After Biden signed the executive order, it was the newly crowned Climate Czar John Kerry who justified the decision, saying the Keystone workers would now “have better choices” and could “go to work to make the solar panels.”
An op-ed in the Washington Post celebrating the climate actions saying “almost every Cabinet job is actually a climate job.” Nowhere did it mention John Kerry was “unelected,” but I guess those qualifiers only pertain to Elon Musk.
The US Conference of Mayors applauded Biden’s actions, with no mention of lost jobs. Stephen Schneck, executive director of Franciscan Action Network, commended Biden, even citing Pope Francis’ love of the green agenda, with no mention of lost jobs. Rev. Susan Hendershot, president of Interfaith Power & Light, praised the actions as “in line with our moral values of justice, peace, and love for our neighbors.” Again, no mention of lost jobs.
Contrast this with the DOGE firings of today, and the prospects for future employment nor the intentions of the president are quite so lauded.

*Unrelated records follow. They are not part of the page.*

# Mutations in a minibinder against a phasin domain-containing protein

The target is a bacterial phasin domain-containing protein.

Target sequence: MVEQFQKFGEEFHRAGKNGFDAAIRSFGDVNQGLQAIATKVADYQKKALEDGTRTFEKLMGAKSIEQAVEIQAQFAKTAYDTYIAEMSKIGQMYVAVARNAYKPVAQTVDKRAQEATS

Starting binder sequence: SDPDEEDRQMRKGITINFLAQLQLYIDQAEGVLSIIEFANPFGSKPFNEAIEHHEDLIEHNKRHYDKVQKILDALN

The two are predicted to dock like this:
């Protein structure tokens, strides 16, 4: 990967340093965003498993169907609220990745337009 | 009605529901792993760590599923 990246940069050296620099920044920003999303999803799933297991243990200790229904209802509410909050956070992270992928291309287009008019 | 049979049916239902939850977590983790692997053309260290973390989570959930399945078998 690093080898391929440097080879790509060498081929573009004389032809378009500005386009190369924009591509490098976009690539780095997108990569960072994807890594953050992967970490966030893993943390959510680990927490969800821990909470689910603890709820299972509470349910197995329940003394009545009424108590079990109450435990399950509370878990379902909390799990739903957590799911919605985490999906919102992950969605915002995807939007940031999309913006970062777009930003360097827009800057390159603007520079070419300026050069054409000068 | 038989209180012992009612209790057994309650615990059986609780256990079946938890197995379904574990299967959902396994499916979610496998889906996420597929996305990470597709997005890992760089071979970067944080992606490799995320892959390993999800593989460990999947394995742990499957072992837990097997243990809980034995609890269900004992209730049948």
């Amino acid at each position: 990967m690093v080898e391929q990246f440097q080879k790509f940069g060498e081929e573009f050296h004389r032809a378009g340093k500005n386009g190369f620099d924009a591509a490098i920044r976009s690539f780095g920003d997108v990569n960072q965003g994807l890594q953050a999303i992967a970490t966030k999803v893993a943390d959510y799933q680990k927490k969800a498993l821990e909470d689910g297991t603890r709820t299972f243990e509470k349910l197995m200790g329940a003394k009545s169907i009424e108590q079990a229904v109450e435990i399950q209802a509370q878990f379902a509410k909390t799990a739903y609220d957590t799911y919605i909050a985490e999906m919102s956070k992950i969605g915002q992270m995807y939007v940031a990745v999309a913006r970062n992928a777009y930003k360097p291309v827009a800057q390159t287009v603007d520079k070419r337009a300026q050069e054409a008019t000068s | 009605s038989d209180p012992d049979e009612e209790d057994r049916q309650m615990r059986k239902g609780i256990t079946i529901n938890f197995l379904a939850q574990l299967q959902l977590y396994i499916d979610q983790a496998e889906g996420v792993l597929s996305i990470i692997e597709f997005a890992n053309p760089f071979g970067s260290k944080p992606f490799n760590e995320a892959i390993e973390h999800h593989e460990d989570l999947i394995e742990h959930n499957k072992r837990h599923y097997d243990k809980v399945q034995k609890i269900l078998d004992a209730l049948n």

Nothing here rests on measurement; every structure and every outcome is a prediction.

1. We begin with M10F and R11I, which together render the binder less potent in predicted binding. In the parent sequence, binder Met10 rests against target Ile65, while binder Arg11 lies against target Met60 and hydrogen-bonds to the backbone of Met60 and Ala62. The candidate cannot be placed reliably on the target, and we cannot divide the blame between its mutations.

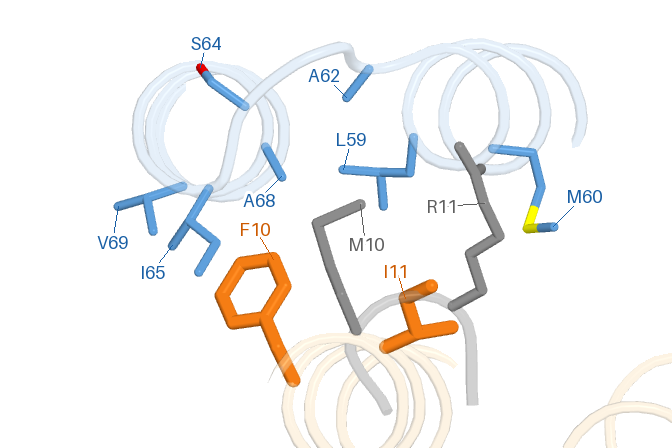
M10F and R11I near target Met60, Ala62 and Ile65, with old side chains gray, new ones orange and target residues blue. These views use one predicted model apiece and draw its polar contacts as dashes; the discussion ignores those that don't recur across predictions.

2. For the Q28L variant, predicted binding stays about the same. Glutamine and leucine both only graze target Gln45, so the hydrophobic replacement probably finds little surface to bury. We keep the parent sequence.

CBS News recently ran the story of a park ranger who lost his dream job. “I am tired of waking up every morning at 2 a.m. wondering how I am going to provide for my family if I lose my job. I am tired of wiping away my wife’s tears …,” the former park ranger says, and I feel for him, no doubt. We all do. No one wants our fellow Americans to suffer.
But for the media, it seems only certain suffering is valuable suffering. Fired bureaucrats is a devastating story. Fired energy workers is an acceptable outcome because something-something climate change.
Flippancy towards climate change casualties is commonplace. In one of the most loathsome and stomach-turning remarks made by a sentient being, former New York City Mayor Michael Bloomberg at a 2018 climate conference smiled gleefully as he talked about eliminating coal workers’ jobs.
“We can find other things for them to do” he says, without clarifying who the “we” is, nor what the “other things” are, nor if the workers can have any input. The climate hysteric Bloomberg is very clear: their jobs must go, an effortless statement for a man worth over $100 billion.
His eponymous media outlet could run a story about a coal miner who lost his “dream job” and who “wipes away his wife’s tears.” I have told that story many times, even seen it with my own eyes, but once again, less valuable suffering from a less attractive subject. No one cares about energy workers. Not when there’s a climate to save.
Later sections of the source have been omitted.